*** RAW DATA ***

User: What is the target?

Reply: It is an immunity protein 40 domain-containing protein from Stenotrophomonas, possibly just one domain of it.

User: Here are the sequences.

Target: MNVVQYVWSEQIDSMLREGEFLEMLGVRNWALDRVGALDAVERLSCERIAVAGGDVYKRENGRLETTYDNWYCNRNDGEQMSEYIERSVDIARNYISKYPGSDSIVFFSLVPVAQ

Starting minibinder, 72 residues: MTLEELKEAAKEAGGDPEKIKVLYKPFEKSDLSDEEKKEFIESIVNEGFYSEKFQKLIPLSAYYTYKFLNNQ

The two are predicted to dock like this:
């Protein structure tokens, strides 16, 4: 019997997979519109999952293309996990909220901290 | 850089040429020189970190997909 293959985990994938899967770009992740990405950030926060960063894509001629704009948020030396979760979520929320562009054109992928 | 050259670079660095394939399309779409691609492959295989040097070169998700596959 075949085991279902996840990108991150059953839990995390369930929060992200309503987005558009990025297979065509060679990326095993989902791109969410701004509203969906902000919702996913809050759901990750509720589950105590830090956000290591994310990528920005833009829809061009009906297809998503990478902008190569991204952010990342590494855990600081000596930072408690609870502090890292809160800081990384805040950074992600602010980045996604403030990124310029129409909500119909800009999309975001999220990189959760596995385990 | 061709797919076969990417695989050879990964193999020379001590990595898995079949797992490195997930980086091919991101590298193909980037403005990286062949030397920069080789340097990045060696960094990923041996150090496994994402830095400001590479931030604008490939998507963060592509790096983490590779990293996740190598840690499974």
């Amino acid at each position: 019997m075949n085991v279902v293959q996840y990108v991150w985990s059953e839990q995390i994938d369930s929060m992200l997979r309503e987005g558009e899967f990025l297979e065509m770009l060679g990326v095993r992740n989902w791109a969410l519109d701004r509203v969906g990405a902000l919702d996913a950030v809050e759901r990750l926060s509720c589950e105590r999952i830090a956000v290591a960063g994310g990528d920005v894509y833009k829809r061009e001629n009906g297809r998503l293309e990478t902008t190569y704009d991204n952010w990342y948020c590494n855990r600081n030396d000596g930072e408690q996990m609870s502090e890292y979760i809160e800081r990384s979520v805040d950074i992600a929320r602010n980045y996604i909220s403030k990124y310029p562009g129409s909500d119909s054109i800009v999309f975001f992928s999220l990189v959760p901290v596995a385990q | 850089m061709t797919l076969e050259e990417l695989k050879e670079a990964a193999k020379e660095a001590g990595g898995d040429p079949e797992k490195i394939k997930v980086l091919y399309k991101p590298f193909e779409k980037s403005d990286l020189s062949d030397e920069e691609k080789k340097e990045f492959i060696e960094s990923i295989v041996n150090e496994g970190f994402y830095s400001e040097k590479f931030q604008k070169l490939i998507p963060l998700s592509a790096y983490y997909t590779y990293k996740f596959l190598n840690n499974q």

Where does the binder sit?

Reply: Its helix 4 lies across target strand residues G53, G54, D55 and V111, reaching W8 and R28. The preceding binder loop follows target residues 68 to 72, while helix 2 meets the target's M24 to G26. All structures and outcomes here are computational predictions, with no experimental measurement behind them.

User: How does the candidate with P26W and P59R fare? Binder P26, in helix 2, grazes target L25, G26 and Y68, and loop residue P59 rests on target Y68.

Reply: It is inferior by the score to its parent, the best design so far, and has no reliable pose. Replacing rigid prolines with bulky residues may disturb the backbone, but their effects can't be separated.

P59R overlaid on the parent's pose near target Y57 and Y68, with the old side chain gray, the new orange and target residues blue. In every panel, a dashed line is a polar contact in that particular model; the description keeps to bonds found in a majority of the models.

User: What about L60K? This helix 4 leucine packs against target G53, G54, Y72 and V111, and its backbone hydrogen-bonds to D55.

*** End of RAW DATA ***

:: TASK OBJECTIVE ::
From the line holding "Starting minibinder, 72" to the line holding "structure tokens, strides", inclusive, restate each line above exactly as written.

:: YOUR SOLUTION ::
Starting minibinder, 72 residues: MTLEELKEAAKEAGGDPEKIKVLYKPFEKSDLSDEEKKEFIESIVNEGFYSEKFQKLIPLSAYYTYKFLNNQ

The two are predicted to dock like this:
């Protein structure tokens, strides 16, 4: 019997997979519109999952293309996990909220901290 | 850089040429020189970190997909 293959985990994938899967770009992740990405950030926060960063894509001629704009948020030396979760979520929320562009054109992928 | 050259670079660095394939399309779409691609492959295989040097070169998700596959 075949085991279902996840990108991150059953839990995390369930929060992200309503987005558009990025297979065509060679990326095993989902791109969410701004509203969906902000919702996913809050759901990750509720589950105590830090956000290591994310990528920005833009829809061009009906297809998503990478902008190569991204952010990342590494855990600081000596930072408690609870502090890292809160800081990384805040950074992600602010980045996604403030990124310029129409909500119909800009999309975001999220990189959760596995385990 | 061709797919076969990417695989050879990964193999020379001590990595898995079949797992490195997930980086091919991101590298193909980037403005990286062949030397920069080789340097990045060696960094990923041996150090496994994402830095400001590479931030604008490939998507963060592509790096983490590779990293996740190598840690499974």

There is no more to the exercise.